方才她正和陳嬤嬤兩個說起寧懷靖的事,心裡得意,想不到這會馬上寧祖安就過來了,這怎麼不讓她有種做賊心虛的感覺,一時間既便有怒氣,也不敢往外發,侯爺不會是因為這事來的吧?
但這事做的實在隱密,又因為那家的夫人是凌氏的一位表姐,所以外人並不知情,侯爺既便是手眼通天,也不可能知道這事的。
心裡是這麼想的,神色之間稍稍安定了下來,無論如何,不能讓侯爺看出自己的異常來。
「你辦的好事!」這張臉,以前寧祖安怎麼看怎麼愛看,現在只覺得虛偽,看得心生厭惡,手在一邊的桌上重重的一拍,厲聲喝道。

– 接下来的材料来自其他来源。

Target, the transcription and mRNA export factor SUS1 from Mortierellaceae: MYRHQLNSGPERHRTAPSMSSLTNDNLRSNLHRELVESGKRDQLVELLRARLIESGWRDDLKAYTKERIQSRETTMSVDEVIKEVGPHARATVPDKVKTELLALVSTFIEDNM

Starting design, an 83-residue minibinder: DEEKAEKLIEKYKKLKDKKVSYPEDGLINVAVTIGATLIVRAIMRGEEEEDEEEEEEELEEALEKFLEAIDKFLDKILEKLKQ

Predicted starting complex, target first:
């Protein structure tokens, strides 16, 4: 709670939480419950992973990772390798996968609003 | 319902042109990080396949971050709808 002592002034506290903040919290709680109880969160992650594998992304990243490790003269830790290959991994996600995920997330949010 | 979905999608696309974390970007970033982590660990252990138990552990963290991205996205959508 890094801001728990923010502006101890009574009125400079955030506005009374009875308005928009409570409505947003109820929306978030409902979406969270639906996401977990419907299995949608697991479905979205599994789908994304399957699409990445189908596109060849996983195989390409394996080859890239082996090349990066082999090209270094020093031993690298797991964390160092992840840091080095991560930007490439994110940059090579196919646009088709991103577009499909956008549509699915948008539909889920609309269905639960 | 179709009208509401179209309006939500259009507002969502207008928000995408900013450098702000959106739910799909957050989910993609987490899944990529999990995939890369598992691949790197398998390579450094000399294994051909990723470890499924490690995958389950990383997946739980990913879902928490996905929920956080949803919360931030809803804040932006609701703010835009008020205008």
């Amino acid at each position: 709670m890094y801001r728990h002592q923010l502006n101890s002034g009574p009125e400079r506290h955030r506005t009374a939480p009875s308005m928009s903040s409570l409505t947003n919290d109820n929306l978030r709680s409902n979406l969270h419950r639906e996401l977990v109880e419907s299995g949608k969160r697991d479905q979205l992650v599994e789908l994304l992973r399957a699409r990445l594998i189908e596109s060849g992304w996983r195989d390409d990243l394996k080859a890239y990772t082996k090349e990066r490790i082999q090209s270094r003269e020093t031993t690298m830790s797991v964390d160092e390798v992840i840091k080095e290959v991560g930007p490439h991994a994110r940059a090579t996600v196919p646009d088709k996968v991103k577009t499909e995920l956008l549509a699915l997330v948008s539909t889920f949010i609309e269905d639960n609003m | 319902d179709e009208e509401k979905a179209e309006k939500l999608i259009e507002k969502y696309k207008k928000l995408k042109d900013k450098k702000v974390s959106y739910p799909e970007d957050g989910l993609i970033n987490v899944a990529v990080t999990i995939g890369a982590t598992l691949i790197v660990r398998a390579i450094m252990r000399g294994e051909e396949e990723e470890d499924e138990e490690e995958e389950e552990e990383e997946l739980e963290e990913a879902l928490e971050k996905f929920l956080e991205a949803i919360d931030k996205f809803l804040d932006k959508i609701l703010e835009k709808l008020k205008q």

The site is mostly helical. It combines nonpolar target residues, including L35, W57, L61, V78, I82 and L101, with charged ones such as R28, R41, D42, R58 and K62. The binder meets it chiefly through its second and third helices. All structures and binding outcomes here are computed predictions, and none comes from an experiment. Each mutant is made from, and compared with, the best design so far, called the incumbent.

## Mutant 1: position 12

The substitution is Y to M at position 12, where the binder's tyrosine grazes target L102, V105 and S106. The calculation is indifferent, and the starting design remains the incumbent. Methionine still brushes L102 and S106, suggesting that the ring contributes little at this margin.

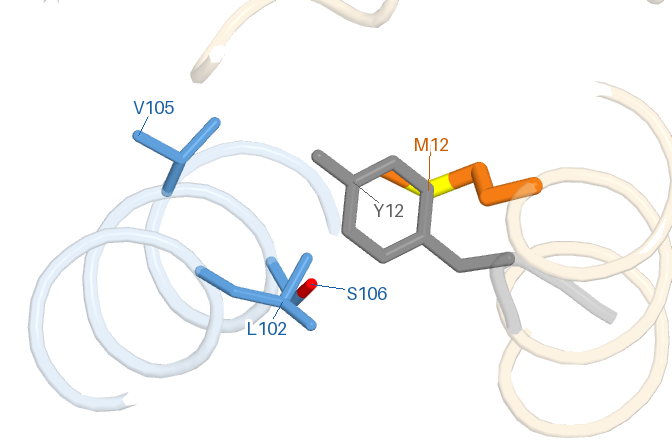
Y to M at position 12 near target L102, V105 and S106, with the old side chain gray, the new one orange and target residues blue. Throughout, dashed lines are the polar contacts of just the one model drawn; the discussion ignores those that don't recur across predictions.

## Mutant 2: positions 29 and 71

凌氏被嚇的心頭一哆嗦,臉色一白,看了看一邊的陳嬤嬤,陳嬤嬤無聲的朝她搖了搖頭,示意侯爺不可能會知道這事的。
「侯爺,你說什麼,我怎麼聽不懂!」凌氏這會也只能裝傻充愣,眨了眨眼,柔聲答道,一副什麼也不知道的樣子,茫茫然,滿臉疑惑,表達的意思,可謂是天衣無縫。
「好一個堂堂侯夫人,賢名在外。」寧祖安冷笑道,看著眼前這張仿佛什麼也不知情的臉,心頭的怒火越燒越烈,「你別以為我什麼也不知道,就能為所欲為,好,好,好,你不是想害我的子嗣嗎!怎麼有膽做,沒膽說。」
這話說到後來,寧祖安的眼睛己狠狠的瞪著凌氏,凌厲如刀。
他原本就是武將出身,這會怒上心頭,凌氏被瞪的頗有幾分勢弱,但她也知道自己這個時候不能軟,臉上的神色一轉,立既做出一副嬌柔的樣子,眼裡的淚水盈盈的掛在眼睫處:「侯爺,你今天是怎麼了,我到底做了什麼,惹得侯爺這麼生氣,侯爺把話說的清楚一些,也免得妾身無緣無故,受了冤枉。」
不管寧祖安是不是懷疑什麼,她都死不認帳就是,反正只是一個私生子,難道寧祖安還會因為一個私生子,真的跟自己鬧糾紛不是。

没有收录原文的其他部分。